De pronto, ahondamos en las formas… ¿Cuándo llegará mi momento? ¿Cómo? ¿Voy a morir a los 100 años, en mi cama, después de haber regado las plantas de mi jardín? ¿Me resbalaré al salir de la regadera? ¿Seré parte de una estadística de accidentes automovilísticos? ¿Se presentará una enfermedad que mi cuerpo no podrá resistir? ¿Me van a matar? ¿Y si no encuentran mi cuerpo?

Cuando llegue el momento… ¿Tendré miedo o simplemente no me daré cuenta? O si se muere mi familia. ¿Algún día dejaré de sentir dolor? ¿Será acaso que mi padre, desde las estrellas, me cuidará? ¿Me observará?

Preguntas vienen, preguntas van… luego, nuestro lado estoico sale a flote y nos invita a mantenernos serenos ante la situación. A pensar en la muerte como lo único seguro, que la muerte es parte de la vida, que en algún momento debemos llegar a esa parte del proceso. Que, aunque la familia se irá yendo y aunque los extrañemos, debemos continuar.

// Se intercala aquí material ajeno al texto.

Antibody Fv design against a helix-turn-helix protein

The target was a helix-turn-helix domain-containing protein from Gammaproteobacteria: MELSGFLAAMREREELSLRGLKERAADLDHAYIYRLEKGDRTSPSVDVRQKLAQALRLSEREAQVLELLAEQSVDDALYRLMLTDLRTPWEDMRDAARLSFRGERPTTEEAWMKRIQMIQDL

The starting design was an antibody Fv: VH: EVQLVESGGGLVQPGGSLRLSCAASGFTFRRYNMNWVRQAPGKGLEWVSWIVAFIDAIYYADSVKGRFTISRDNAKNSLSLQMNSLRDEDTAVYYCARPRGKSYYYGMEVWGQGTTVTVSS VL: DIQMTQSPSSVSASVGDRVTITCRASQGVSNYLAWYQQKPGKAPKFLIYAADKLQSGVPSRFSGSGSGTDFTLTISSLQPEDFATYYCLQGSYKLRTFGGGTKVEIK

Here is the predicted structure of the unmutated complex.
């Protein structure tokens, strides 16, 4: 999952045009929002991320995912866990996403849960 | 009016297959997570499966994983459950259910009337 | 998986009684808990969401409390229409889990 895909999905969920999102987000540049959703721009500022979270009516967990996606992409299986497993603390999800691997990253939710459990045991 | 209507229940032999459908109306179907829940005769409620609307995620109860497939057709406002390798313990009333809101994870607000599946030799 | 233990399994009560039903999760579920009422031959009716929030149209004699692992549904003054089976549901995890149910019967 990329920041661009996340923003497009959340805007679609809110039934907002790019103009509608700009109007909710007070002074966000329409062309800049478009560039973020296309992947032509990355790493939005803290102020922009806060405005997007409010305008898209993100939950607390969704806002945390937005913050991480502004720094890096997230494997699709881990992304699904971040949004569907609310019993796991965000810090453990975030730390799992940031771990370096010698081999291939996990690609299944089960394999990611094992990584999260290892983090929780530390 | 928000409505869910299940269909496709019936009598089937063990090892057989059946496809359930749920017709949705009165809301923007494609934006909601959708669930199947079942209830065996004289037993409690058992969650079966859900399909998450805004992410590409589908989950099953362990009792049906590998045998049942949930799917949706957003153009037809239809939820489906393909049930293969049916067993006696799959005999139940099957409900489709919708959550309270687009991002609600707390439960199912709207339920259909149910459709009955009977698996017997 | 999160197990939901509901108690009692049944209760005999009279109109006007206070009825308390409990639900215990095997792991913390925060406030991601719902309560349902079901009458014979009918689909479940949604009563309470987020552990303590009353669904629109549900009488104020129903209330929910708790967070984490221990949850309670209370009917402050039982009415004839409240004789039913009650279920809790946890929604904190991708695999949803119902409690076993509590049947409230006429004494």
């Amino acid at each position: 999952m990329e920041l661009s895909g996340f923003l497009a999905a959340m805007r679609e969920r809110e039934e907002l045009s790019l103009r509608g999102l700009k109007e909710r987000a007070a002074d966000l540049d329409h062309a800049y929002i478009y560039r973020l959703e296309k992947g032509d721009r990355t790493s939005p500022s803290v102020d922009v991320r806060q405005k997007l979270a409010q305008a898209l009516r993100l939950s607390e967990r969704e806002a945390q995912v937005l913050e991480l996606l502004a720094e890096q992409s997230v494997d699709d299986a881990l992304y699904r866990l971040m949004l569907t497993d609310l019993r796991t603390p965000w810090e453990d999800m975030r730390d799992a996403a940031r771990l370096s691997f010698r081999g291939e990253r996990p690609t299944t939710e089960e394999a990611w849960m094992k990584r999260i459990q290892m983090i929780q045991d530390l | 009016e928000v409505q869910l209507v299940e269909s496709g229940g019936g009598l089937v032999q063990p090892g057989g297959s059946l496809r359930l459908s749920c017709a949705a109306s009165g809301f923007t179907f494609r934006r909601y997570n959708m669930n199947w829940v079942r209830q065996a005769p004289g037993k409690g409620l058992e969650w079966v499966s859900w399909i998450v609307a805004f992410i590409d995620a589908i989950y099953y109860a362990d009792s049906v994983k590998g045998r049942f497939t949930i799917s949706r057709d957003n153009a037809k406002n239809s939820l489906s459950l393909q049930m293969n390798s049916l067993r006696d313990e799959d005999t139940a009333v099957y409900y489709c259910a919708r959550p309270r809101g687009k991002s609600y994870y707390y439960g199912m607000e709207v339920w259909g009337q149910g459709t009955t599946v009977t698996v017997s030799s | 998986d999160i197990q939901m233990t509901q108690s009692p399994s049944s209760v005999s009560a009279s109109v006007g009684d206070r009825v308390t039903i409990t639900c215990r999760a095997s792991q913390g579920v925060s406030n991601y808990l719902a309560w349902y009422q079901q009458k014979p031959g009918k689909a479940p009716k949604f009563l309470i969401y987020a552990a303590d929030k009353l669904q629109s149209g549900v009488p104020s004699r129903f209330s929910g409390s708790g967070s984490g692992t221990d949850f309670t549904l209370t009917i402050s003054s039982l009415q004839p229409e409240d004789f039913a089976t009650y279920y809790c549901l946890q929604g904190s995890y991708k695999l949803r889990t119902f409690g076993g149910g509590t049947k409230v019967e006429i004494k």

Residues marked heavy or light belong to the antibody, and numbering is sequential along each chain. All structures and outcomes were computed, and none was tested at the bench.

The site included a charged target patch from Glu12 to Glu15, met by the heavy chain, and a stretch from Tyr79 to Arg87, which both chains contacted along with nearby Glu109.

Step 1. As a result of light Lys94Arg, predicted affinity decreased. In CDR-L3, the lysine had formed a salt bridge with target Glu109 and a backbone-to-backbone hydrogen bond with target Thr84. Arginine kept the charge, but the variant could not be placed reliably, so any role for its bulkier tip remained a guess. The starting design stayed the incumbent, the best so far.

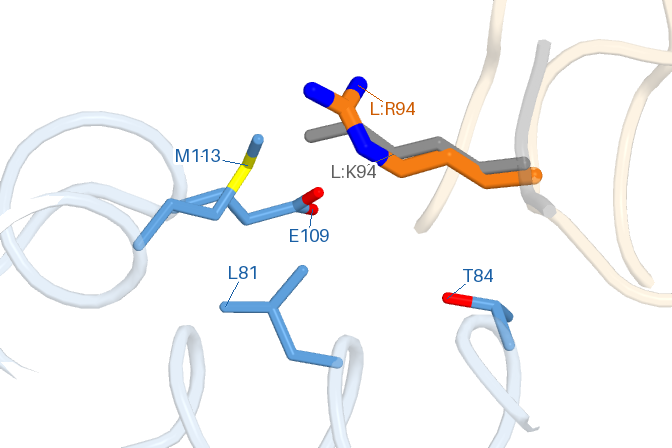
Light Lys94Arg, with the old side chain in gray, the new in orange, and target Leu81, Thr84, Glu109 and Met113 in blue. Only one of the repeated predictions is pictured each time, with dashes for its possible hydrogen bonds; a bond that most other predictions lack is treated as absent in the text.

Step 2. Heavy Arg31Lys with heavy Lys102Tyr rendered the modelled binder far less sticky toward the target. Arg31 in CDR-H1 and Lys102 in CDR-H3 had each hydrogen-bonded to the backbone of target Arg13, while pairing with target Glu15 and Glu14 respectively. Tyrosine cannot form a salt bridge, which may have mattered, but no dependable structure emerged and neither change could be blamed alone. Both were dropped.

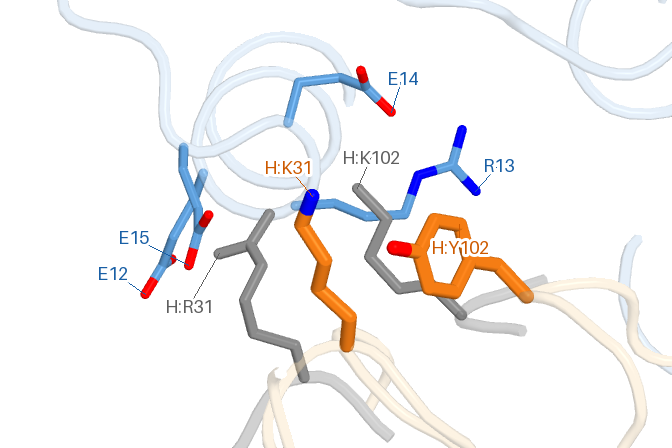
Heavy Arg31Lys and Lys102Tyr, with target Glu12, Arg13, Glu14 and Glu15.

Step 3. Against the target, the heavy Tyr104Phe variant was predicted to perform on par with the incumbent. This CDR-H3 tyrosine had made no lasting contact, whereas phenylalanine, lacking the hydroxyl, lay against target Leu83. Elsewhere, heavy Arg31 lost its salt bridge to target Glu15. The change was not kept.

La realidad es que nadie de nosotros sabe cómo llegará al fin de sus días o la manera en que tendrá que decir adiós a sus seres más cercanos.  A la par, existe otra verdad y es que «no sabemos lo fuerte que somos hasta que ser fuertes es nuestra única opción».

Saber que, al igual que yo, mucha gente se hace las mismas preguntas me reconforta y me hace confirmar, como alguna vez me lo dijo una mujer a quien admiro profundamente: que esas preguntas son como la vida misma en la que el chiste no es el fin, sino el proceso.

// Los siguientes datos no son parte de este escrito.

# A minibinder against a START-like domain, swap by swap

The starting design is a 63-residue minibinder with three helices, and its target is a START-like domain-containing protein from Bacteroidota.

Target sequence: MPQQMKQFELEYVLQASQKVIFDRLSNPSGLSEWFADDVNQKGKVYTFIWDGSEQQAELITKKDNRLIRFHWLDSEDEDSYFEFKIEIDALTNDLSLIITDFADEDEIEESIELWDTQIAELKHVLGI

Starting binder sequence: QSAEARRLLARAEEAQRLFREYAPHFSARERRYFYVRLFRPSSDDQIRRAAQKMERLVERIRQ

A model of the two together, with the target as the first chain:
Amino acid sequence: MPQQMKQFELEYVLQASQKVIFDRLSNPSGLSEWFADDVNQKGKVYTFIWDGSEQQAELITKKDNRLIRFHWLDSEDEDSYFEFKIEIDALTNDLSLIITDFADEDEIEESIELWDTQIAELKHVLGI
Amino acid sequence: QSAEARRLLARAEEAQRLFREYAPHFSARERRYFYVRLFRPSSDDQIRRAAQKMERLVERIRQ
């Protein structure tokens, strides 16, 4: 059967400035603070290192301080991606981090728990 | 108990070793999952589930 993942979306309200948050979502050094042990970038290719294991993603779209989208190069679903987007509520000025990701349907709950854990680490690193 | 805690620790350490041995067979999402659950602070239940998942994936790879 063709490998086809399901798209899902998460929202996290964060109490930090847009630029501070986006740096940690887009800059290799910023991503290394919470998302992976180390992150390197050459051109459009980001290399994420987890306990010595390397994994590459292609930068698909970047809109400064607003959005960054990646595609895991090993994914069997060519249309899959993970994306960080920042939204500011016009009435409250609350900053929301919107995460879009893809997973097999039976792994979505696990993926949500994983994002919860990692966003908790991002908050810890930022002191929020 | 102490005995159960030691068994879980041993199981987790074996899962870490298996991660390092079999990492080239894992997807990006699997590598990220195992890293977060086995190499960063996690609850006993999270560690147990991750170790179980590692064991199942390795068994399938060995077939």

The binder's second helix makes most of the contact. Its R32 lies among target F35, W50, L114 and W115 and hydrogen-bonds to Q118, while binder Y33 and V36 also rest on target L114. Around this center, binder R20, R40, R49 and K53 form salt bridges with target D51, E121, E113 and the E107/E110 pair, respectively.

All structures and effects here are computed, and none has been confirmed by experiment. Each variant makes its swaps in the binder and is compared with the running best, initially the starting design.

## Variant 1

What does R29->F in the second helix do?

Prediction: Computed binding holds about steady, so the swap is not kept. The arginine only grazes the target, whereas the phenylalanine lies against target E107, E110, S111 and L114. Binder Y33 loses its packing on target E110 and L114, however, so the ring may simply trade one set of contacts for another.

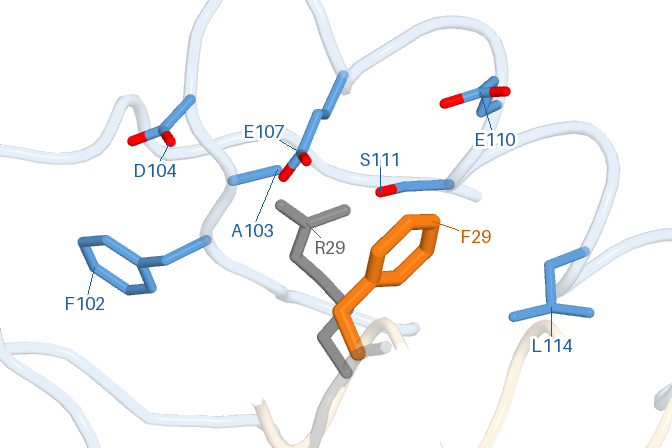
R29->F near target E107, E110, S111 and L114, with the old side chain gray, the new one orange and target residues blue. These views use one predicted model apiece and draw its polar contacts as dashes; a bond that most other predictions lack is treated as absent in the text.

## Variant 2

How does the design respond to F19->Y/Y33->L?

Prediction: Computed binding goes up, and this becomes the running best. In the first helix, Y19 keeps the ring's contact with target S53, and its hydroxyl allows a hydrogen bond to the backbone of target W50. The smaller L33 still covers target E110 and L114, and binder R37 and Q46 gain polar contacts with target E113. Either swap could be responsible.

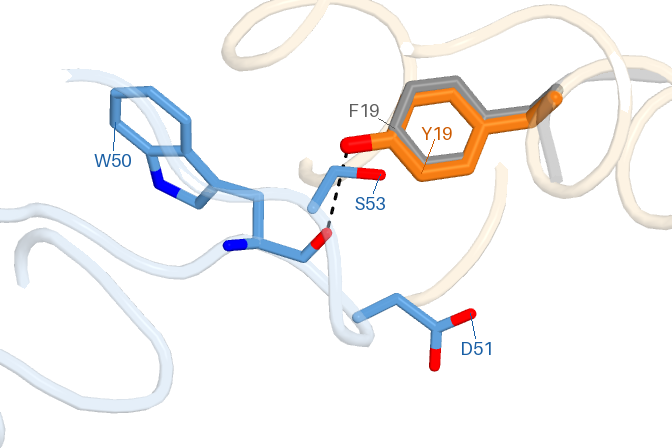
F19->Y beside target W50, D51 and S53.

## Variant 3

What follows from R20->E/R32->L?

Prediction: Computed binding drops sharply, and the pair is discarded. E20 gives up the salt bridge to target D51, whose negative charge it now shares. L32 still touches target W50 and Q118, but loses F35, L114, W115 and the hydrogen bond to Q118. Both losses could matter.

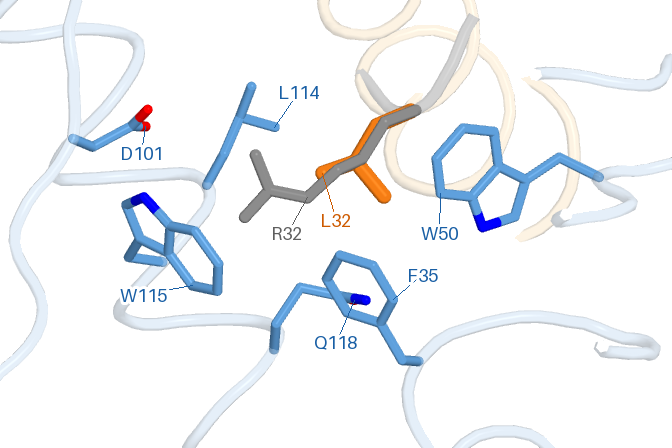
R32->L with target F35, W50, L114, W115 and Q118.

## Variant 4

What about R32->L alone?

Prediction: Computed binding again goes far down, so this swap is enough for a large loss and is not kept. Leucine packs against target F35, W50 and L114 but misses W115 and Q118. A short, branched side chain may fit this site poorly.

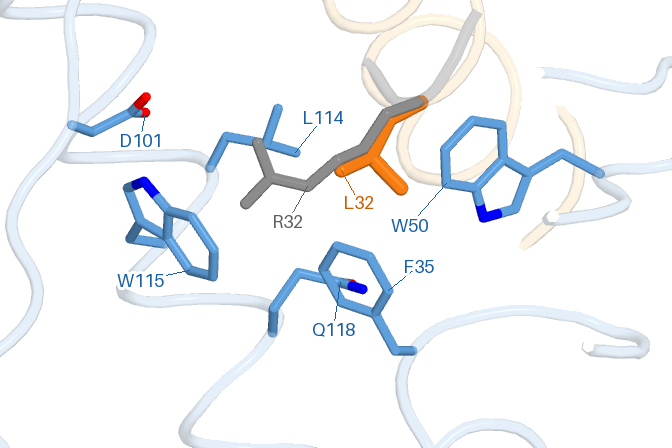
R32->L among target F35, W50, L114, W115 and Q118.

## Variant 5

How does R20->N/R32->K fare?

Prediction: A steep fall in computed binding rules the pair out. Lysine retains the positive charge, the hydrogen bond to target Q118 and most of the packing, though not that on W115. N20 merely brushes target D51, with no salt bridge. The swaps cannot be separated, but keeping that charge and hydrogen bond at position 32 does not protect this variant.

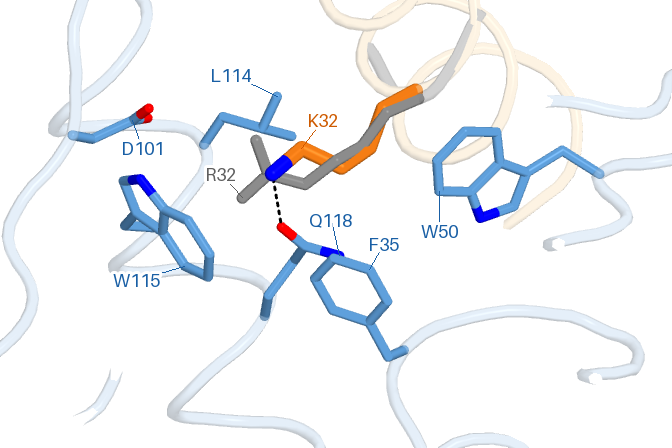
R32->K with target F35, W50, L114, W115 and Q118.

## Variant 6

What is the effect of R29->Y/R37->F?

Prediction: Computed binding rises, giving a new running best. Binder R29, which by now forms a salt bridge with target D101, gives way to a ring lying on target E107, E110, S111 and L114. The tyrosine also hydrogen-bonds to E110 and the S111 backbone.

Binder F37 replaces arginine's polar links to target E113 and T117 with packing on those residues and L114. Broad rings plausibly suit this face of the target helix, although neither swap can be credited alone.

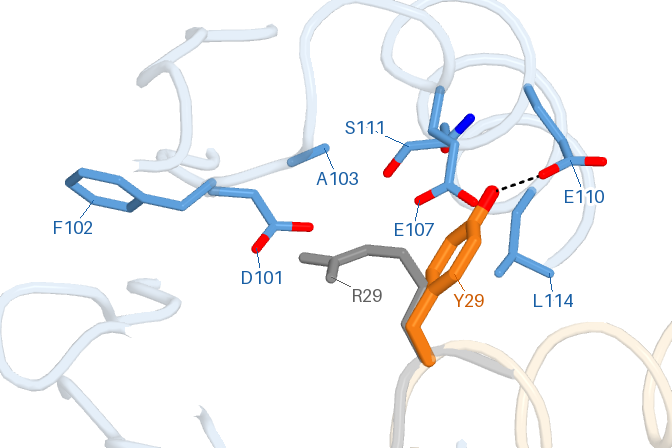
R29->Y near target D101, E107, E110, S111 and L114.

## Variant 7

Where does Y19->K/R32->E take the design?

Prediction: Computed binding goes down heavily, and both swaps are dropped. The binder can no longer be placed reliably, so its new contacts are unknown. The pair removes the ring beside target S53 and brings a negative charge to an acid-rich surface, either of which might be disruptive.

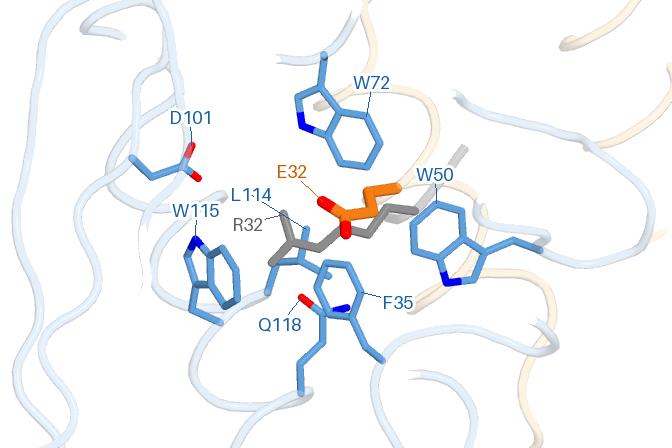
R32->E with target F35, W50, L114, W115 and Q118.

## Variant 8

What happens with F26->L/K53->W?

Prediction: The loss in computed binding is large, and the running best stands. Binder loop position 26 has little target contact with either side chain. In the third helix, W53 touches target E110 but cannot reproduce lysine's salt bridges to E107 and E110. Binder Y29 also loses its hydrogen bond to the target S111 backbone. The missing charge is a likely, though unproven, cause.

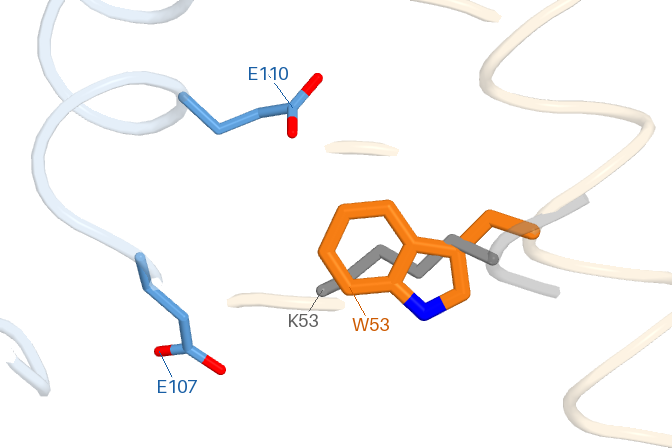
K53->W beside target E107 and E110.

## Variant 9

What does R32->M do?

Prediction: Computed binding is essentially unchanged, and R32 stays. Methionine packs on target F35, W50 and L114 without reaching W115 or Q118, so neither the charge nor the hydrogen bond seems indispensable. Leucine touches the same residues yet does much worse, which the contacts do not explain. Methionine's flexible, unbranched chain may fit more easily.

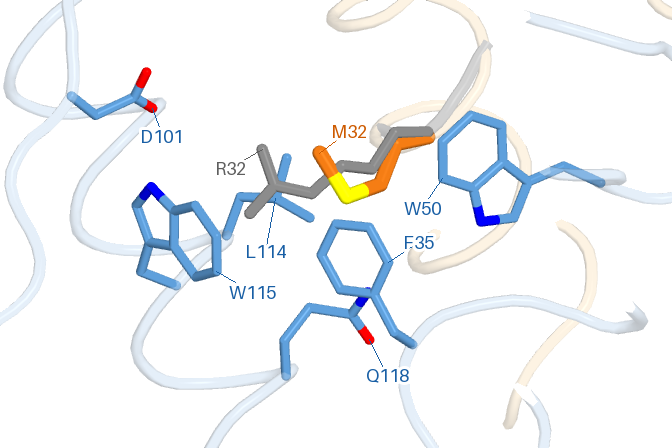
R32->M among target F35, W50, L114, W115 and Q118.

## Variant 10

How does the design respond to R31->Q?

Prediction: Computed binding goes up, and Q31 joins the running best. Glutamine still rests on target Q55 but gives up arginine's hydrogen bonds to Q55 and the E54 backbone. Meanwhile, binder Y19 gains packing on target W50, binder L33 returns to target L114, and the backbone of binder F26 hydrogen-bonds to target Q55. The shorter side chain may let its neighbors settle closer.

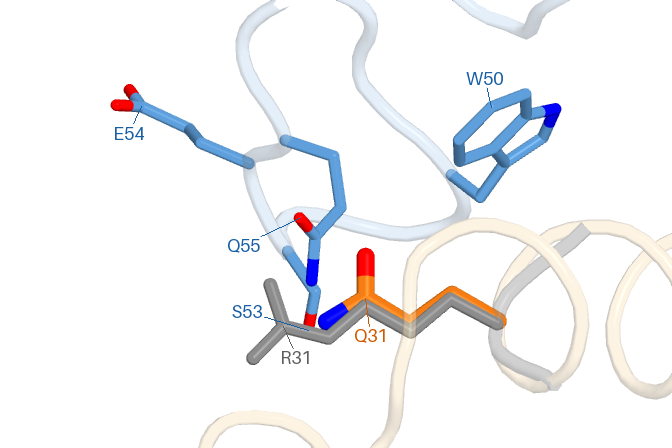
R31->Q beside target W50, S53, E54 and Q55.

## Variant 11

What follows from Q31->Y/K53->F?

Así que cada vez que tengas la oportunidad de atender una de estas invitaciones (siempre y cuando no seas el anfitrión) permítete hacerte estas preguntas, siéntete cómoda e incómodo al mismo tiempo y respóndete primero con un «sí» seguido de un «pero» para finalizar con «no lo sé» y dejemos que la vida (o la muerte) nos sorprenda.